J Frailty Aging. 2021;10(3):290-296. doi: 10.14283/jfa.2021.22.

ABSTRACT

INTRODUCTION: The World Health Organization (WHO) has recently launched the term “intrinsic capacity”, defined as “the composite of all the physical and mental capacities of an individual”. Intrinsic capacity has a positive value towards healthy aging, and is constructed by five domains: cognition, vitality/nutrition, sensory, psychology, and mobility. ICOPE App and ICOPE Monitor are applications for the assessment (screening) of intrinsic capacity.

HYPOTHESIS: Intrinsic capacity assessed by the ICOPE Apps at baseline could be associated with the incidence of frailty, functional decline, and health outcomes during 1-year follow-up.

OBJECTIVES: To assess the association between intrinsic capacity measured by the ICOPE Apps at baseline and the incidence of frailty in community-dwelling older adults during 1-year follow-up. Secondarily, to assess the association of intrinsic capacity and functional decline, mortality, pre-frailty, falls, institutionalization, and quality of life.

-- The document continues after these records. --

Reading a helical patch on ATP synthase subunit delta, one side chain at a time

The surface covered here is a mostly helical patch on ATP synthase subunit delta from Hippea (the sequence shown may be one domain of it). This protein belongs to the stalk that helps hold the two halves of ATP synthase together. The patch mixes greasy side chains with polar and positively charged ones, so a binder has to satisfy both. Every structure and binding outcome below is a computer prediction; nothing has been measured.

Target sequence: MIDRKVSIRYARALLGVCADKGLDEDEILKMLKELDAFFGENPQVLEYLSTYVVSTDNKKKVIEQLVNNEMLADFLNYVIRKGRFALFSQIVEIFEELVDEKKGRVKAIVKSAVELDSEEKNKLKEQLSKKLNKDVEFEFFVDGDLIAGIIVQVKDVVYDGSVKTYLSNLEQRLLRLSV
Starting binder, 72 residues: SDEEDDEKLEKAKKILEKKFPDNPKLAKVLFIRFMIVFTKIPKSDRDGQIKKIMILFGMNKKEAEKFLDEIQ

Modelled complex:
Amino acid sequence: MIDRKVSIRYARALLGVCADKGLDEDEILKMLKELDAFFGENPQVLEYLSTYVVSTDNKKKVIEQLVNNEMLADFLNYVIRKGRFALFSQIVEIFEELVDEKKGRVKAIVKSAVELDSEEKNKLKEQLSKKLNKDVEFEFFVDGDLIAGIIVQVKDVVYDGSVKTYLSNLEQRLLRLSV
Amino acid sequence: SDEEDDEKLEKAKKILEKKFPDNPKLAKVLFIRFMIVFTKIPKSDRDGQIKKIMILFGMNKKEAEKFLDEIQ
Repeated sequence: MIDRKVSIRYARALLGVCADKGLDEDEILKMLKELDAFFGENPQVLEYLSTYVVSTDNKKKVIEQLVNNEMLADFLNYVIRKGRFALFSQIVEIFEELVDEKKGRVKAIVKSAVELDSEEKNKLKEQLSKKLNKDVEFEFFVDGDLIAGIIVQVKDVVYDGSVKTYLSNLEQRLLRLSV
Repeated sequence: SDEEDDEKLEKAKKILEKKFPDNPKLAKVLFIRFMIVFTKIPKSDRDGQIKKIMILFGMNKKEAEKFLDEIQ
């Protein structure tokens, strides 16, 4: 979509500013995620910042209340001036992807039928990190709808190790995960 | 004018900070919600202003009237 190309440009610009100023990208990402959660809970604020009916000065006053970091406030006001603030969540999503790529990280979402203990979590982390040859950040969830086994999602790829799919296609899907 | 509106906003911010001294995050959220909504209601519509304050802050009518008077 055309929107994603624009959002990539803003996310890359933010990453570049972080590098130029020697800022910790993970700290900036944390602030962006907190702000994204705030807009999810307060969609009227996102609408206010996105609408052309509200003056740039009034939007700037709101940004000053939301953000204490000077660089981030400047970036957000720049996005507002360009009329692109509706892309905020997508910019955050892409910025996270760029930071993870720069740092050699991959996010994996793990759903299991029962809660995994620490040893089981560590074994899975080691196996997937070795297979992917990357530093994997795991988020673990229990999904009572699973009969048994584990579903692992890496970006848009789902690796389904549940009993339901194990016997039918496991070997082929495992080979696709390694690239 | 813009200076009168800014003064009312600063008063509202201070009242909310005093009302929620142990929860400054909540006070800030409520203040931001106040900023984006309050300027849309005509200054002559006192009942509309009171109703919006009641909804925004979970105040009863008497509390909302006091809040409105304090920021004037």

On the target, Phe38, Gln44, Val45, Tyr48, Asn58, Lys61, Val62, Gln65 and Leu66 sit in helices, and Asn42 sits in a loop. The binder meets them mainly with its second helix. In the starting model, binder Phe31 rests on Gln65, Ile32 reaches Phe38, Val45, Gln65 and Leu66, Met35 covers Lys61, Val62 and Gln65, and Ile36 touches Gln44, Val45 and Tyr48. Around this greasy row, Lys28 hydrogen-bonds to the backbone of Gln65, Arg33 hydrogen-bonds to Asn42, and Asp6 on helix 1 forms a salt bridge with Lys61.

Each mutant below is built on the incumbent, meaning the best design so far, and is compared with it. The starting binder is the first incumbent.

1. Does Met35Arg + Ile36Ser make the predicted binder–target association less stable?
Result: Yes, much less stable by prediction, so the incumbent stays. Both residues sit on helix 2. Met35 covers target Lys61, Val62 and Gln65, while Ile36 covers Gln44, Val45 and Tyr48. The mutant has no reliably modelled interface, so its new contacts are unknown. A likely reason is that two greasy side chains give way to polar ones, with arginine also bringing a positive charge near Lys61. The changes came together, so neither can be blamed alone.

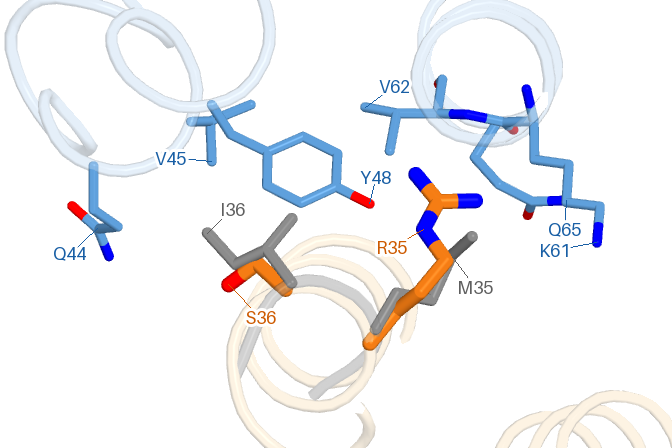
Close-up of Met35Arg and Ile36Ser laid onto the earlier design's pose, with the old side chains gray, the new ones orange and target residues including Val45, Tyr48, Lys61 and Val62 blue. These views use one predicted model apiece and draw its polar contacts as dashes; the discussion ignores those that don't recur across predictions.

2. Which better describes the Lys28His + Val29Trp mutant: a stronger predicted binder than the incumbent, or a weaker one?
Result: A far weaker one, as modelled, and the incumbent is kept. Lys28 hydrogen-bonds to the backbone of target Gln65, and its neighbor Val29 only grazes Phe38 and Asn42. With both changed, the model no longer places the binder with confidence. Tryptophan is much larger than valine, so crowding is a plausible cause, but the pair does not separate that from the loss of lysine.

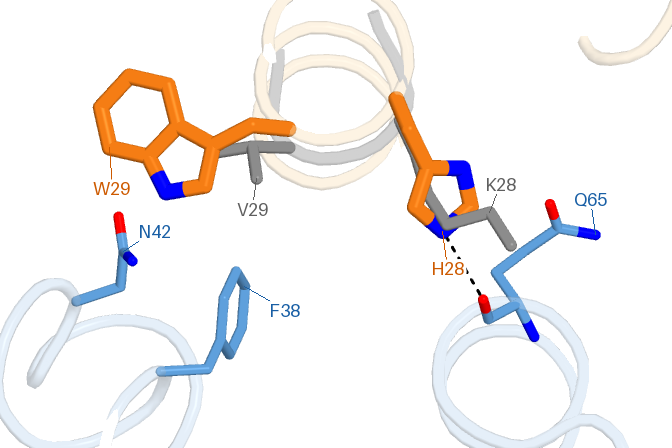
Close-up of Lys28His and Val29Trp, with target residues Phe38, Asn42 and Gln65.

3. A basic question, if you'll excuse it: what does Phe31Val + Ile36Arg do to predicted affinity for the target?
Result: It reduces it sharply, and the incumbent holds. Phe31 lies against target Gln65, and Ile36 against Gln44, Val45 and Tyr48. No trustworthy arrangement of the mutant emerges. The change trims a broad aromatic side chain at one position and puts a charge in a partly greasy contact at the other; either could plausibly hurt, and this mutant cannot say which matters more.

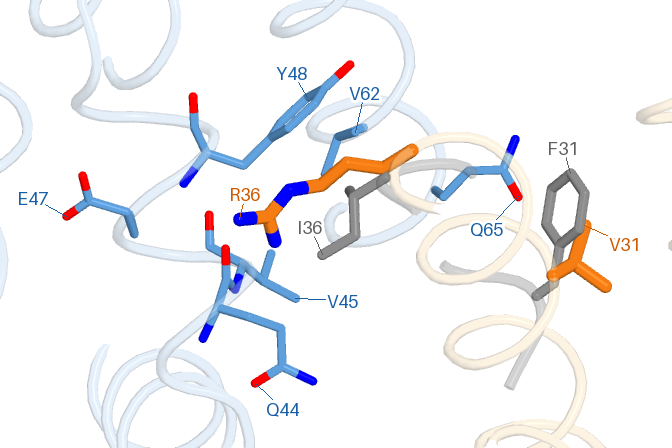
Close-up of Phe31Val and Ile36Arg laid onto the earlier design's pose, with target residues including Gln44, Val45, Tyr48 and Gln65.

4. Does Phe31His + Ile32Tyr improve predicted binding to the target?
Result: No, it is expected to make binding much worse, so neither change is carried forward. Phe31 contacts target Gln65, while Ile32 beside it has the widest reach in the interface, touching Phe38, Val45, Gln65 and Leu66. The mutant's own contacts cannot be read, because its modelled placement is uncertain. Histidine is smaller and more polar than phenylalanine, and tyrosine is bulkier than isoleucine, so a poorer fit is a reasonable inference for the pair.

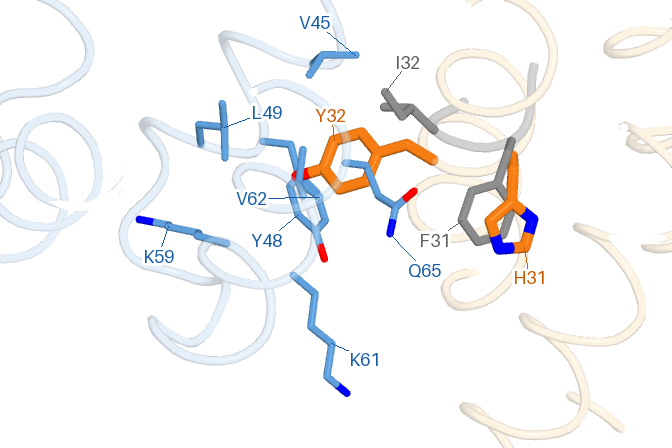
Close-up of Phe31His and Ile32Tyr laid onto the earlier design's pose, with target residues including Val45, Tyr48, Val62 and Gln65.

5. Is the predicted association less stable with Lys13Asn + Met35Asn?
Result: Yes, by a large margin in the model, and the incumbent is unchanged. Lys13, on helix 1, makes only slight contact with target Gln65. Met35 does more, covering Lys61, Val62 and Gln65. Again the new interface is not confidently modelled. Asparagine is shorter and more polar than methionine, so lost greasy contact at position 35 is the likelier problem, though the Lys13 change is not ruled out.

METHODS: Protocol for a cohort study of community-dwelling adults ≥65-year-old, with no other exclusion criteria than the inability to use the Apps or communicate by telephone/video-call for any reason (cognitive or limited access to telephone/video-call) OR being considered frail at baseline (defined as having a Rockwood’s clinical frailty scale, CFS score ≥4). Intrinsic capacity measured by the ICOPE Apps and CFS will be assessed at baseline, 4-, 8- and 12-month follow-up by telephone/video-call. Assuming a prevalence of frailty of 10.7%, and incidence of 13% (alpha-risk=0.05), 400 participants at 12-month end-point (relative precision=0.10) and 600 participants at baseline will be required.

RESULTS: Associations among the decrease in intrinsic capacity and higher risk of frailty, functional decline, and health adverse outcomes during 1-year follow-up are expected.

CONCLUSIONS: ICOPE Apps might identify individuals at higher risk of frailty, functional decline, and health adverse outcomes. The implementation of the ICOPE Apps into clinical practice might help to deliver efficient person-centered care-plans, and benefit the healthcare systems.